- Your assignment -
Keep to one stretch of the data below, the lines from the one with "F46R beside target" up to and including the one with "## Step 2: V55E and I59V", and return that stretch exactly.

Stored entries:
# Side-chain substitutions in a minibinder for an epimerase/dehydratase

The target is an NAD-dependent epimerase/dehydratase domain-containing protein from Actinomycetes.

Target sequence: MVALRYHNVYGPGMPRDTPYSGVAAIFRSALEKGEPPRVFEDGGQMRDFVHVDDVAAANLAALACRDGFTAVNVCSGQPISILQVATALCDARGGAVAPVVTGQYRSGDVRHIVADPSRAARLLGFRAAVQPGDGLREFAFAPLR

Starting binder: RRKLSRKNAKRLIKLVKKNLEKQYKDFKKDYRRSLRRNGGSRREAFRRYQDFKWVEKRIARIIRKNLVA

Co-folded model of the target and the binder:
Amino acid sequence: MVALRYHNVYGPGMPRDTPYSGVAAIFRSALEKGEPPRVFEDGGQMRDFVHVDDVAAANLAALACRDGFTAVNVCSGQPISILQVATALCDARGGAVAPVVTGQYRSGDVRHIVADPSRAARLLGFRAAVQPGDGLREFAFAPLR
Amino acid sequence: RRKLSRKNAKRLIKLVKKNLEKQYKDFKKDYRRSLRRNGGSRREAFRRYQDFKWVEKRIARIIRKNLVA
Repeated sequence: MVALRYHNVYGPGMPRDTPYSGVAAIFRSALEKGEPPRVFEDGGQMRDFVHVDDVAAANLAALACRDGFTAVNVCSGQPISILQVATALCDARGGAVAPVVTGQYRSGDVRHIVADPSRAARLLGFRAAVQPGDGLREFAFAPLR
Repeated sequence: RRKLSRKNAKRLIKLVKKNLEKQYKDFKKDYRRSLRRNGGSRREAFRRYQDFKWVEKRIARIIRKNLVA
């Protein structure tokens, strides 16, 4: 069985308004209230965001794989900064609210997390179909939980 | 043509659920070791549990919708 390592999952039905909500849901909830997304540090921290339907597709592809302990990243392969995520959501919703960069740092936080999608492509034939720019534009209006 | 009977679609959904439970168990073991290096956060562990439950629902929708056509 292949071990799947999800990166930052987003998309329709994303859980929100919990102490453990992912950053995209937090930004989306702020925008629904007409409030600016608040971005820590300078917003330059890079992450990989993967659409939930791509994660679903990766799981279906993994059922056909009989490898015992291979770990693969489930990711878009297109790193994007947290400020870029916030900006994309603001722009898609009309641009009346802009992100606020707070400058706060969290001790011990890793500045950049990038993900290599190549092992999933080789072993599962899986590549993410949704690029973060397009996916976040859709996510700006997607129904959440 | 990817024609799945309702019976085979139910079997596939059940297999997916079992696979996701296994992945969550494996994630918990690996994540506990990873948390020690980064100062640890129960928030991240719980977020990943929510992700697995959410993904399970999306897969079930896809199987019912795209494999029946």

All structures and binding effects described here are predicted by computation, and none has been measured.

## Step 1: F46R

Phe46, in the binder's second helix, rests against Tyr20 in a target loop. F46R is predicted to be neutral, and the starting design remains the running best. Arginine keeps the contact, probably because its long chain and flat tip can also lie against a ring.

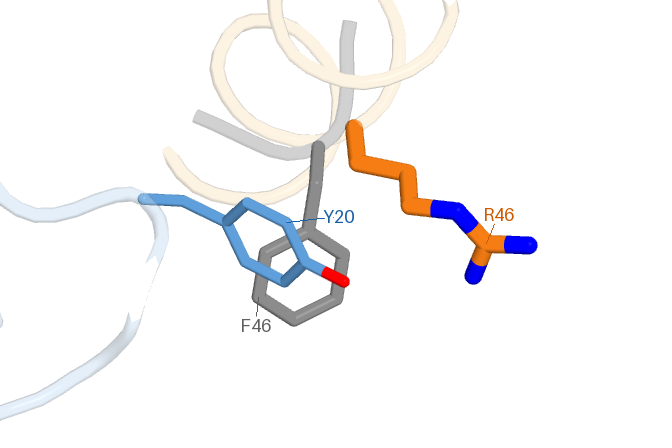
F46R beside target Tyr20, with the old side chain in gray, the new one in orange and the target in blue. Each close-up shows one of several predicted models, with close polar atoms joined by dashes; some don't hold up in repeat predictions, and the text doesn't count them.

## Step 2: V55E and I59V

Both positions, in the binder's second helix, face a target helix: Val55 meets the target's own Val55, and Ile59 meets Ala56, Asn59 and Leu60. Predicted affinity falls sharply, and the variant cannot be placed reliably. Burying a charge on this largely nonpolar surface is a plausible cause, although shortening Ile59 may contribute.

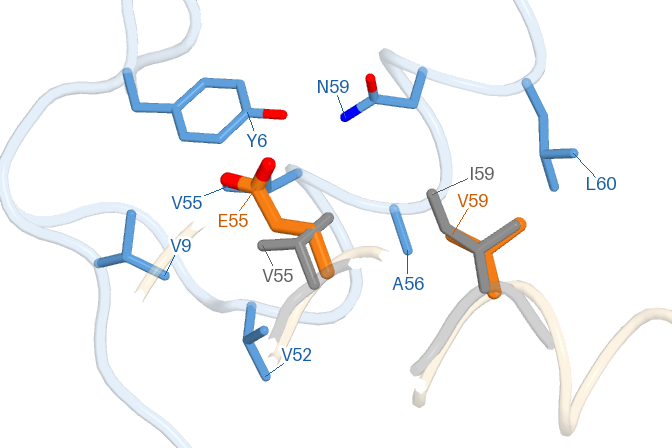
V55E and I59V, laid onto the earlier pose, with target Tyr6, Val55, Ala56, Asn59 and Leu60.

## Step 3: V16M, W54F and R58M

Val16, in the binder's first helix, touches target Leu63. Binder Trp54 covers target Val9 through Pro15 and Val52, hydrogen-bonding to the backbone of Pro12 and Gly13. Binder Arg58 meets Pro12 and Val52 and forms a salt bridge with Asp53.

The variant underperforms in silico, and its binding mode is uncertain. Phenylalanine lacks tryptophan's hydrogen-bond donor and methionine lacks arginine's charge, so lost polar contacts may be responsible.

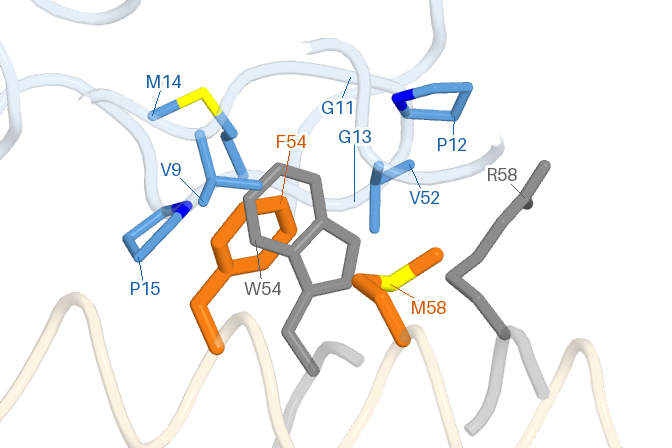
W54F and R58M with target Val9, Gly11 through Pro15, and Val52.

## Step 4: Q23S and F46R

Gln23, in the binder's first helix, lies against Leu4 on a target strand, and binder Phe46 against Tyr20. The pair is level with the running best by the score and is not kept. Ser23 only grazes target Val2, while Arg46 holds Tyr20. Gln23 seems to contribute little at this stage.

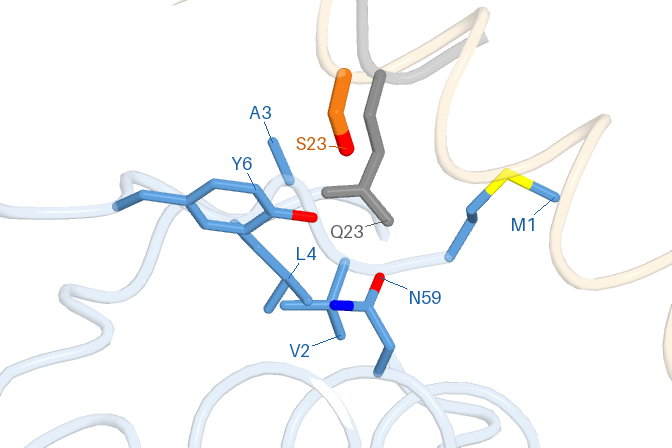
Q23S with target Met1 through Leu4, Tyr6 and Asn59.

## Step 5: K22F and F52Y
* * *
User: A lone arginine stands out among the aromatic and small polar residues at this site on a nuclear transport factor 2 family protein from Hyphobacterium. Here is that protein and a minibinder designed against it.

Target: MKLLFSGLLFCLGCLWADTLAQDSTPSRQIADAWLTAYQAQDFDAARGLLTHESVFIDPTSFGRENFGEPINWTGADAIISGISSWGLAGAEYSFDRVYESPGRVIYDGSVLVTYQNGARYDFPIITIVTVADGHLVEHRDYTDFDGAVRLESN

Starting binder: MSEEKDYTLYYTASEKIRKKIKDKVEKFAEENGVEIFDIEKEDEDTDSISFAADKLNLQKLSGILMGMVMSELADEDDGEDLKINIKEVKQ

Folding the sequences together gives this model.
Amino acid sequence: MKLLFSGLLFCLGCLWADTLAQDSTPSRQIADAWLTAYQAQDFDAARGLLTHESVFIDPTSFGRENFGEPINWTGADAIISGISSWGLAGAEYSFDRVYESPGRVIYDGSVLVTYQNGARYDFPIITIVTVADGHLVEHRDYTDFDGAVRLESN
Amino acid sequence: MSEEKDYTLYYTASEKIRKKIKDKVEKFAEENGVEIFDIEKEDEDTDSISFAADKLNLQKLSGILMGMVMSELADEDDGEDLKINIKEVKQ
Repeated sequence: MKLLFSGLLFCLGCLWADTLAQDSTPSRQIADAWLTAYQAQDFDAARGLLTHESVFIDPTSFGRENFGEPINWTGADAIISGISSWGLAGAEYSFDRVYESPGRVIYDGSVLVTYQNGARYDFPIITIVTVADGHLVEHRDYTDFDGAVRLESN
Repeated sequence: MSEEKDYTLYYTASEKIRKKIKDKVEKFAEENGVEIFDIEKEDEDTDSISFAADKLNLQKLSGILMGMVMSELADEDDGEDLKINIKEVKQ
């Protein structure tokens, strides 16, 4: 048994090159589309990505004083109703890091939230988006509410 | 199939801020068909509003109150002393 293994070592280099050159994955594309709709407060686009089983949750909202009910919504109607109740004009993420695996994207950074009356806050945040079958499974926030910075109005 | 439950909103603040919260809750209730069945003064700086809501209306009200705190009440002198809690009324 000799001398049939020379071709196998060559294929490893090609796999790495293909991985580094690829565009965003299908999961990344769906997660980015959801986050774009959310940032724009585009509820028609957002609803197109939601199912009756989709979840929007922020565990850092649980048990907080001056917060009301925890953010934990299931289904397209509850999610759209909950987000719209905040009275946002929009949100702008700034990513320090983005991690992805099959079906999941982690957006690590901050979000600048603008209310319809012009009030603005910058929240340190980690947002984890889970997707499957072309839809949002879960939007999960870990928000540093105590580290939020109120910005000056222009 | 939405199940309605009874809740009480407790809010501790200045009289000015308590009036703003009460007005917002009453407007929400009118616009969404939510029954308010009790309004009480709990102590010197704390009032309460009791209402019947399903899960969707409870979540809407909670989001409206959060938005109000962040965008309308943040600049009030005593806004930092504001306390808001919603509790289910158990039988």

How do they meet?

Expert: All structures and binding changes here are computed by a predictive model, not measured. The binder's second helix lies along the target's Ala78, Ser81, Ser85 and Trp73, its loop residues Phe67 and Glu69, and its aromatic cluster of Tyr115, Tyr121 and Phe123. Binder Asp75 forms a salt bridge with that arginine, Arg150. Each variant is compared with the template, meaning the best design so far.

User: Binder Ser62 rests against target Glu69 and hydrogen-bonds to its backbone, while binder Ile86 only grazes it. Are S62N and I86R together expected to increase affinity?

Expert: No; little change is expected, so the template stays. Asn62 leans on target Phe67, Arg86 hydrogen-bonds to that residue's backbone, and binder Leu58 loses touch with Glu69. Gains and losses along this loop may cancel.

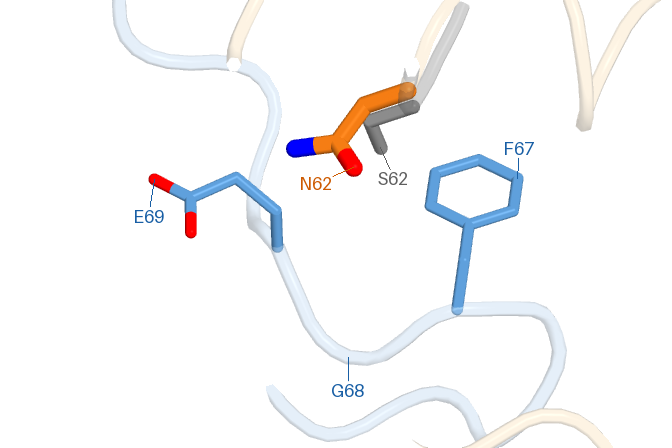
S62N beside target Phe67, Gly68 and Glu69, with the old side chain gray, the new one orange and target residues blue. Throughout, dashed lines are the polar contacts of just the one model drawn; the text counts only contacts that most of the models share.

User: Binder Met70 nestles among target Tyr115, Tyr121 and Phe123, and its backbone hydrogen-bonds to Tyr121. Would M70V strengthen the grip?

- The answer -
F46R beside target Tyr20, with the old side chain in gray, the new one in orange and the target in blue. Each close-up shows one of several predicted models, with close polar atoms joined by dashes; some don't hold up in repeat predictions, and the text doesn't count them.

## Step 2: V55E and I59V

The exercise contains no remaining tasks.